Même si nous commençons à connaitre de nombreuses vallées du Queyras, suite à notre deuxième « biketrip » dans cette région, nous sommes loin d’en connaitre tout le réseau de chemins pédestres qui les relient entre elles. Si le Sommet Bucher, Saint Véran, La Chalp nous étaient familiers, le col Fromage et le Col des Estronques nous étaient totalement étrangers. Découvrir leur environnement naturel exceptionnel et les différents itinéraires qui les relient ont, une fois encore, fait de notre journée, une journée exceptionnelle.
Si on savait les chemins du Queyras plutôt terreux et « bikables », on était loin d’imaginer qu’ils étaient aussi adaptés à la pratique du « E-Bike », particulièrement dans leur sens ascendant. Alors certes, les derniers hectomètres d’ascension vers les 2’651 mètres du col des Estronques piquent autant les jambes qu’ils font pulser le palpitant, ils restent étonnamment « escaladables » en selle.
Sommet Bucher coché, nous entamons notre longue et gratifiante traversée en balcon.
Au col des Prés de Fromage, notre pseudo connaissance des lieux, après être déjà passés ici en 2023, nous incite à oublier notre guide Cyril et ses précieux conseils, pour une petite partie de jardinage.
La Pointe de la Selle (la bien nommée) et sa grande soeur, la Pointe des Ravis, minéralités émoussés qui séparent le vallon de l'Ecuelle du Col Fromage.
A la caillasse du premier, nous privilégions les pâturages du second.
La fameuse combe verte (aussi appelée combe des Pellissier), l'ami Cyril finit par nous rattraper pour nous annoncer que nous faisons fausse route.
Retour dans le droit chemin, pour un premier tronçon ascendant, voire localement, très ascendant.
Le fameux passage au bord du Ravin de Ruine Blanche comme si vous y étiez.
Quand la Crête des Chambrettes et son ancien poste optique s'annoncent, c'est que le Fromage (et le dessert) ne sont plus très loin.
Ce qui semble mettre en joie (et en péril) l'ami Cyril ?
Les Plates, le nom local, mais aussi les pédales préférées de notre increvable camarade Patricia.
Le célèbre et fameux Col Fromage est en vue. Les contreforts du versant sud de la vallée de Ceillac, aussi.
Le chemin queyrassin par excellence. Pas trop sinueux, terreux et souvent, ondulant à flanc.

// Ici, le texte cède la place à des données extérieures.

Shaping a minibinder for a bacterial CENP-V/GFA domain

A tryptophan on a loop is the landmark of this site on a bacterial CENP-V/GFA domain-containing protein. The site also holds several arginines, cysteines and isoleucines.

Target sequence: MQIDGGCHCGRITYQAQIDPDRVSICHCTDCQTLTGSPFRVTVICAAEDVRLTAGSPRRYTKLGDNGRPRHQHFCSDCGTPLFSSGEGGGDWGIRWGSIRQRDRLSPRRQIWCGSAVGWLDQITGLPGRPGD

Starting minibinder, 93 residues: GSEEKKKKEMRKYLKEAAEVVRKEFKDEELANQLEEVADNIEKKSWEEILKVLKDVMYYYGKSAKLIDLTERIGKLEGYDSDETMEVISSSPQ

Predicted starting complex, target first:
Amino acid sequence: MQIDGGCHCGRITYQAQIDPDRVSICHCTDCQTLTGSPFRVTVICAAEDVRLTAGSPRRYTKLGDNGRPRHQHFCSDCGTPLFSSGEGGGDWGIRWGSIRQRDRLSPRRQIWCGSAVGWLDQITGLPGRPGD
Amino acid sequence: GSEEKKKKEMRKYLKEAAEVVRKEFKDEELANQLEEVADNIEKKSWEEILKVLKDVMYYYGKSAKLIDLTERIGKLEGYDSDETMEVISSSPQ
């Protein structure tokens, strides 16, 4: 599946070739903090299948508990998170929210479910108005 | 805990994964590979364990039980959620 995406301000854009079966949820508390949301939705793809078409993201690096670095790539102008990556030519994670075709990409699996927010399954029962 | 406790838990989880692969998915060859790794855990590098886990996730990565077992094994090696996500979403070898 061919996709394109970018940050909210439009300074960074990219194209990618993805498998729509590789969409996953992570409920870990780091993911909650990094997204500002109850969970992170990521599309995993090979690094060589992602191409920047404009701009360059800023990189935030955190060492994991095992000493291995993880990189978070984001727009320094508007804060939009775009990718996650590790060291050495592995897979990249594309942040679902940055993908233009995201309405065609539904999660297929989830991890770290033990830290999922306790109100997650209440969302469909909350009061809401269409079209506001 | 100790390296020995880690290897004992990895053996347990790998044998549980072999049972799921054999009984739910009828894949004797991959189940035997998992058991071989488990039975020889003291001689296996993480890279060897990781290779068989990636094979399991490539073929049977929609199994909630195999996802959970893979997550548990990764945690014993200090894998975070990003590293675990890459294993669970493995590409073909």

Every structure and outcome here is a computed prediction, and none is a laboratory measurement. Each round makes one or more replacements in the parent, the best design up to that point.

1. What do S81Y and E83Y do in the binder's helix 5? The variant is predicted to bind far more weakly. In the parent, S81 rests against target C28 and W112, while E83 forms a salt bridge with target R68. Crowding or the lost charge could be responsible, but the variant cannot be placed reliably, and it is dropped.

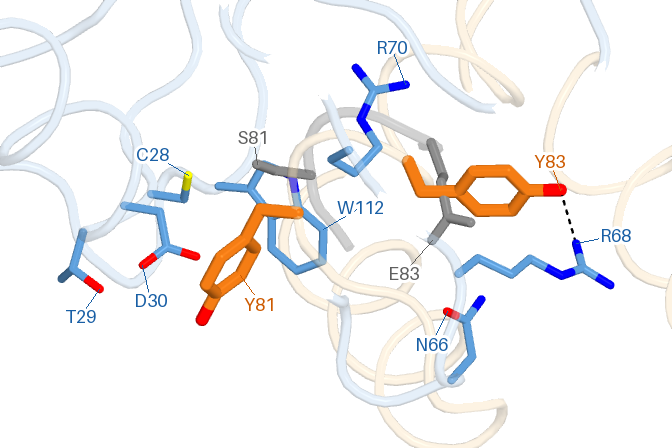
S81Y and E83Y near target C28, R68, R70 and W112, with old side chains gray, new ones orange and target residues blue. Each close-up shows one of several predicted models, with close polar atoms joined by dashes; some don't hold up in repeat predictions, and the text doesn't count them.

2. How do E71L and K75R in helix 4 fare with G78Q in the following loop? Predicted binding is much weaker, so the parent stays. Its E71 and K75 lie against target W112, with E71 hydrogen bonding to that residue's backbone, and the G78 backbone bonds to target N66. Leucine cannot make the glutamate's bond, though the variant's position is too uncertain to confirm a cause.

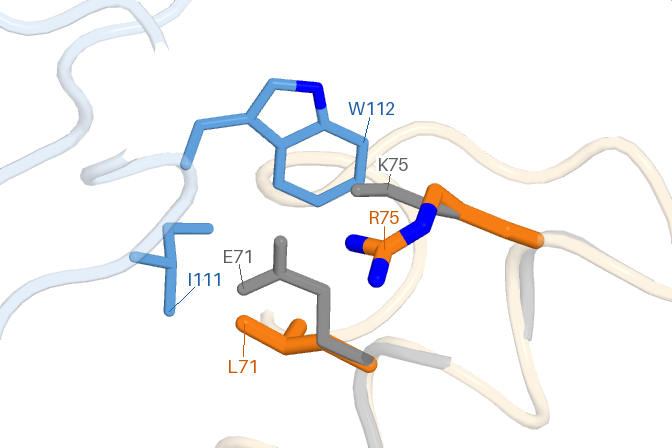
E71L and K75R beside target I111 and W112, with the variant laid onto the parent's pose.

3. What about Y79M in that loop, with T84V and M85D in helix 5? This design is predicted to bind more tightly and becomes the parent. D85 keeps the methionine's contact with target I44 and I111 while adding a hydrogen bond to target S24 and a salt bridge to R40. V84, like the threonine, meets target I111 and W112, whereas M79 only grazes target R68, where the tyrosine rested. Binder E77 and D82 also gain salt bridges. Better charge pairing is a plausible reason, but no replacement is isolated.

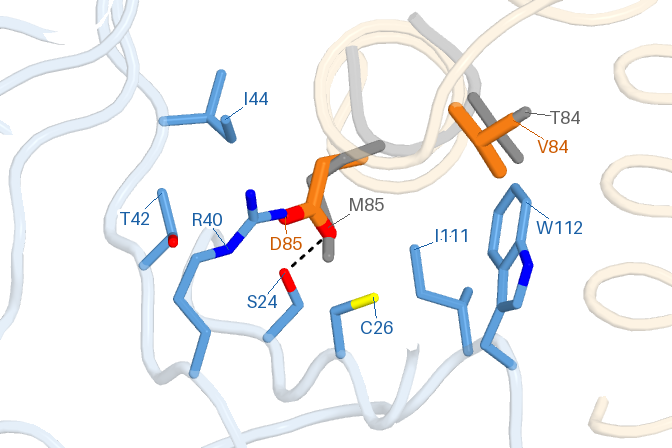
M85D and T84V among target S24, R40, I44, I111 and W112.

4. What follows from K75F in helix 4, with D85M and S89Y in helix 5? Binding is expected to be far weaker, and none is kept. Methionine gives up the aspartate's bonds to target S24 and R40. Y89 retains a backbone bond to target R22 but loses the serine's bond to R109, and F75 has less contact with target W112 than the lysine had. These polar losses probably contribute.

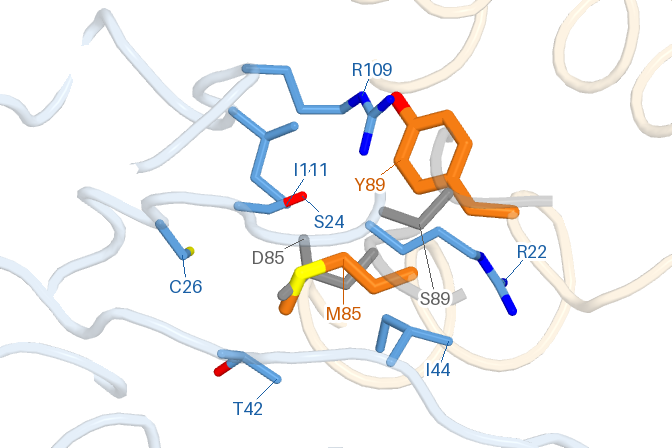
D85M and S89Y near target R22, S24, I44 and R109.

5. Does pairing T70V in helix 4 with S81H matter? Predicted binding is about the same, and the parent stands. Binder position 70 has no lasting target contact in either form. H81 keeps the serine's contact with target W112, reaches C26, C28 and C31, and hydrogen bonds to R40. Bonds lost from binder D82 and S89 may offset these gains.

Des qualités rares et peu répandues, plus au nord, dans les Alpes.
Col Fromage, Here We Are !
Au programme de notre dessert, après le Fromage, d'abord une douce transition accrochée aux flancs de la Crête de Rasis.
Une transition localement descendante.
Avant une remontée très avérée en direction du Col des Estronques
Cagna et pente pour une ascension plus exigeante qu'il n'y parait, en versant adret
S'élever au-dessus de la vallée de Ceillac, à la force du mollet, mais aussi, à celle du Levo toujours partant pour nous assister.
L'attque de la pente finale. Dire qu'il y a de la pente, frôle l'euphémisme. Y a qu'à se fier à la position de l'ami Cyril pour en deviner les pourcentages indécents.
Finalement, à force d'expliquer et d'insister, nous finissons par atteindre les 2'561 mètres du Col des Estronques, sellés mais légèrement exténués.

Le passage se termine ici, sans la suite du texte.